Она задумчиво оглядывалась по сторонам. «Я? А что у меня есть, кроме жизни?..» – обращалась к пустоте. И я задыхался от этого ответа. «Но, отдав жизнь, ты не ощутишь глубину этой жертвы, – продолжал добиваться я. – Отдать жизнь – это одно мгновение, после которого исчезает все – боль, страх, реальность. Это слишком просто». Она напряженно морщила лоб, дергала край платка, смешно сдувала прядь волос, падающую ей на лоб. «Я бы могла отдать самое дорогое… То, что принадлежало бы только мне и что было бы горько отдавать…» – «Что именно?!» – не успокаивался я.
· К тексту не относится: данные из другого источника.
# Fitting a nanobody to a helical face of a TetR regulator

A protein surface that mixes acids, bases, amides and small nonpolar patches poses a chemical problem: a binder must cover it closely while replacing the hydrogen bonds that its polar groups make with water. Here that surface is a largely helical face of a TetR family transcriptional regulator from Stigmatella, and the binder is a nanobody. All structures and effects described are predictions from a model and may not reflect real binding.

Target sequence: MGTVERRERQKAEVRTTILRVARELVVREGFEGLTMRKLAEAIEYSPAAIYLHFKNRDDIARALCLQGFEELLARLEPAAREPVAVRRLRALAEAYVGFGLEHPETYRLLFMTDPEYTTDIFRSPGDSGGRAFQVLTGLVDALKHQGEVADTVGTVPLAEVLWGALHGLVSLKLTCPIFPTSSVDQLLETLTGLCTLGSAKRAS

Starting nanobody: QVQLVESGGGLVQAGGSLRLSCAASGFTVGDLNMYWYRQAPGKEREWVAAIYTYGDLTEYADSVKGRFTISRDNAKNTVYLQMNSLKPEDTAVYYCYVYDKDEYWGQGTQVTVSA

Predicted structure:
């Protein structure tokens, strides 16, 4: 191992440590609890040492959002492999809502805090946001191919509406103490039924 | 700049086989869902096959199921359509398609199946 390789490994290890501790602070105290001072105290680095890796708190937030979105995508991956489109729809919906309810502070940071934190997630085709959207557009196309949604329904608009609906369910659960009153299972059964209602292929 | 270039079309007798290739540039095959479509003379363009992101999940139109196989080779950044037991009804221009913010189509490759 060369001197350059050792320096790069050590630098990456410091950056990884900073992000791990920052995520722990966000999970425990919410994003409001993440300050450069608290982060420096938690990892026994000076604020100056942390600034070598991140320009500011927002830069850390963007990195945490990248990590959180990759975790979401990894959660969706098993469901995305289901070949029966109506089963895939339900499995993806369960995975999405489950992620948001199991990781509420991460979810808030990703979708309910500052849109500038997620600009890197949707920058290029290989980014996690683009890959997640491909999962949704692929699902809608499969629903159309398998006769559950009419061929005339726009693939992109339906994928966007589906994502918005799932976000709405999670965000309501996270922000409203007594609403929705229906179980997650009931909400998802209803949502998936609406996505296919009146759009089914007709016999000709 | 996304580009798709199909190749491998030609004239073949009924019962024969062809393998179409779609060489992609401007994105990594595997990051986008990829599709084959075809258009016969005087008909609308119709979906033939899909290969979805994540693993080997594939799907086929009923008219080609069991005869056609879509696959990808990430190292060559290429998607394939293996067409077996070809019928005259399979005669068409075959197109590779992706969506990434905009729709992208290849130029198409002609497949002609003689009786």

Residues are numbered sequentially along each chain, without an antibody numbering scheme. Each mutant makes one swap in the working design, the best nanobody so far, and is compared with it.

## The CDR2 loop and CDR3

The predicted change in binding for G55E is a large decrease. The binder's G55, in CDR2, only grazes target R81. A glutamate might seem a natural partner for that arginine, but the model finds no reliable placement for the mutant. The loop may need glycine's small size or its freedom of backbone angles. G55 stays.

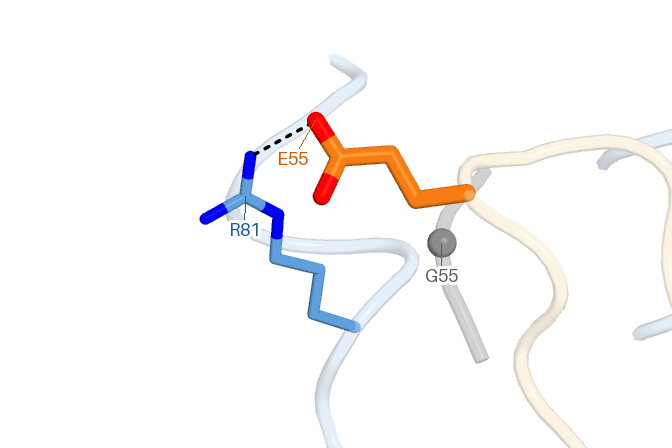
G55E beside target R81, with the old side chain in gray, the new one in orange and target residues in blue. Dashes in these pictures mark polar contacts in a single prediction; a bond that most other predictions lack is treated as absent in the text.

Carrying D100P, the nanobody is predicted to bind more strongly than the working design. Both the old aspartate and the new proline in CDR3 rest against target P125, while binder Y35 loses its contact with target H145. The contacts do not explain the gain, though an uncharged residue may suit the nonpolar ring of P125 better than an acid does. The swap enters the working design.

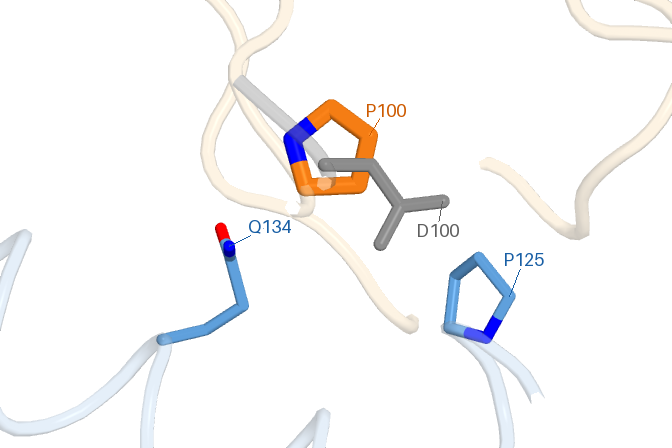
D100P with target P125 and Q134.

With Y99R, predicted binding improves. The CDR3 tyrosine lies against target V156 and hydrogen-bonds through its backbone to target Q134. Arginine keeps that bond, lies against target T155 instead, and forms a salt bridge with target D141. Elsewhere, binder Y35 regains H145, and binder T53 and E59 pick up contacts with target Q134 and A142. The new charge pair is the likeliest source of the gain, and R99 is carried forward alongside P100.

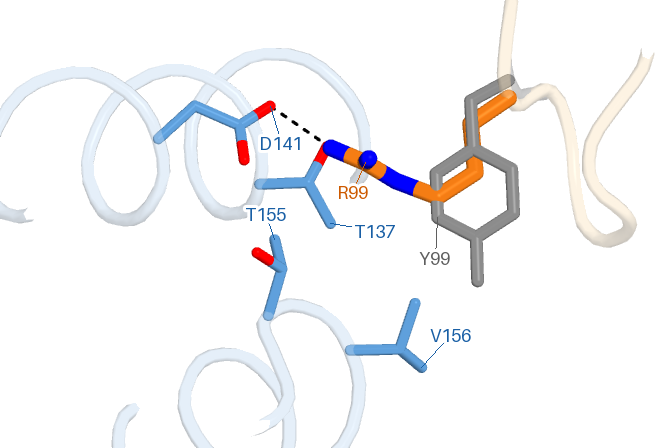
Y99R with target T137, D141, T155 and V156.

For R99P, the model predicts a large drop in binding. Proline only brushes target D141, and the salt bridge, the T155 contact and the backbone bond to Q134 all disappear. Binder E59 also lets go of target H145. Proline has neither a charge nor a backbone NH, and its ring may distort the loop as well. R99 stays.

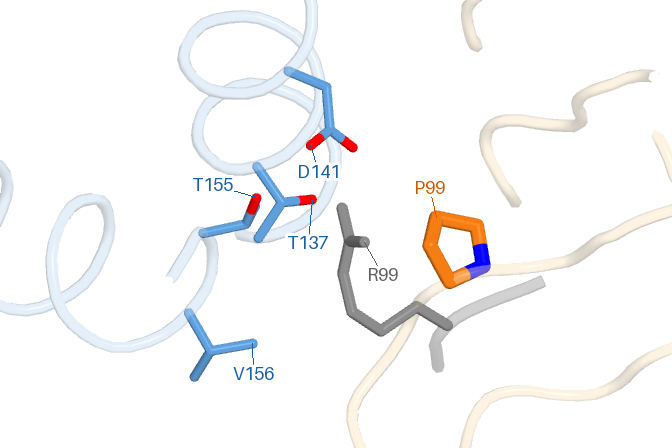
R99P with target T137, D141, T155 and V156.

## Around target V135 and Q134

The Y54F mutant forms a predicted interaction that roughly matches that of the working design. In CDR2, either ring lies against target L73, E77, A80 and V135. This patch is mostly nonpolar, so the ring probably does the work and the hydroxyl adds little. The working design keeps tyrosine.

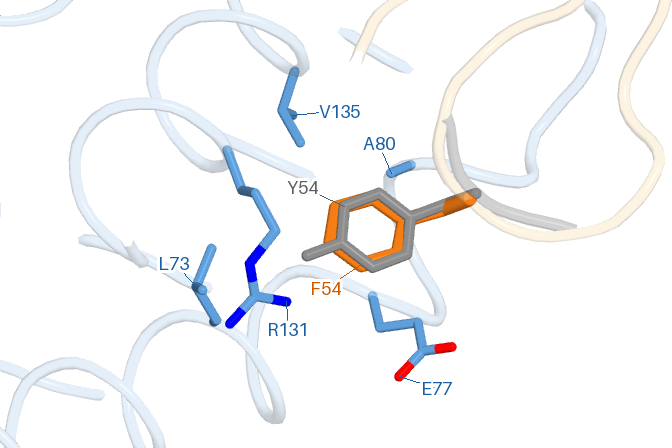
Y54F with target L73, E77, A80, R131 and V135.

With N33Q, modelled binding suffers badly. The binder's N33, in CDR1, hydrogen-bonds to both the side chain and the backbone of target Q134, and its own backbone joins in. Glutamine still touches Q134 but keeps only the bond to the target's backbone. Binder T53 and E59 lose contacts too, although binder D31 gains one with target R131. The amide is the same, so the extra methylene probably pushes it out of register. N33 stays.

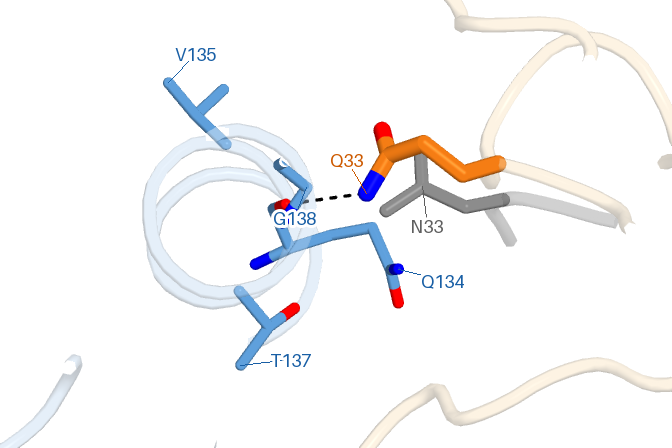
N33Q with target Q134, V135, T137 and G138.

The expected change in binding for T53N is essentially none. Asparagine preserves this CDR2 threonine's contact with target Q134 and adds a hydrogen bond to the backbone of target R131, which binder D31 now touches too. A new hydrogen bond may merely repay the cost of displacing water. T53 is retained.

И она прибегала к истинно детским уловкам, отвечая вопросом на вопрос: «А что будет с другими?»

Тут мы не понимали друг друга! Я вынужден был открывать ей удивительные вещи. Она слушала, затаив дыхание. Даже замирала серебряная струйка воды, лившаяся в кувшин. Очень осторожно я рассказывал ей о Леонардо да Винчи, Паскале, Копернике и Бруно. (Понятно, что я не называл ни одного конкретного имени – боялся сглазить. Главным в моих историях было то, что произойдет потом, если мир станет целостнее, совершеннее, подчиненным одной общей ПРОГРАММЕ.) Я говорил о крыльях и законе всемирного тяготения, о теории вероятности и классической механике.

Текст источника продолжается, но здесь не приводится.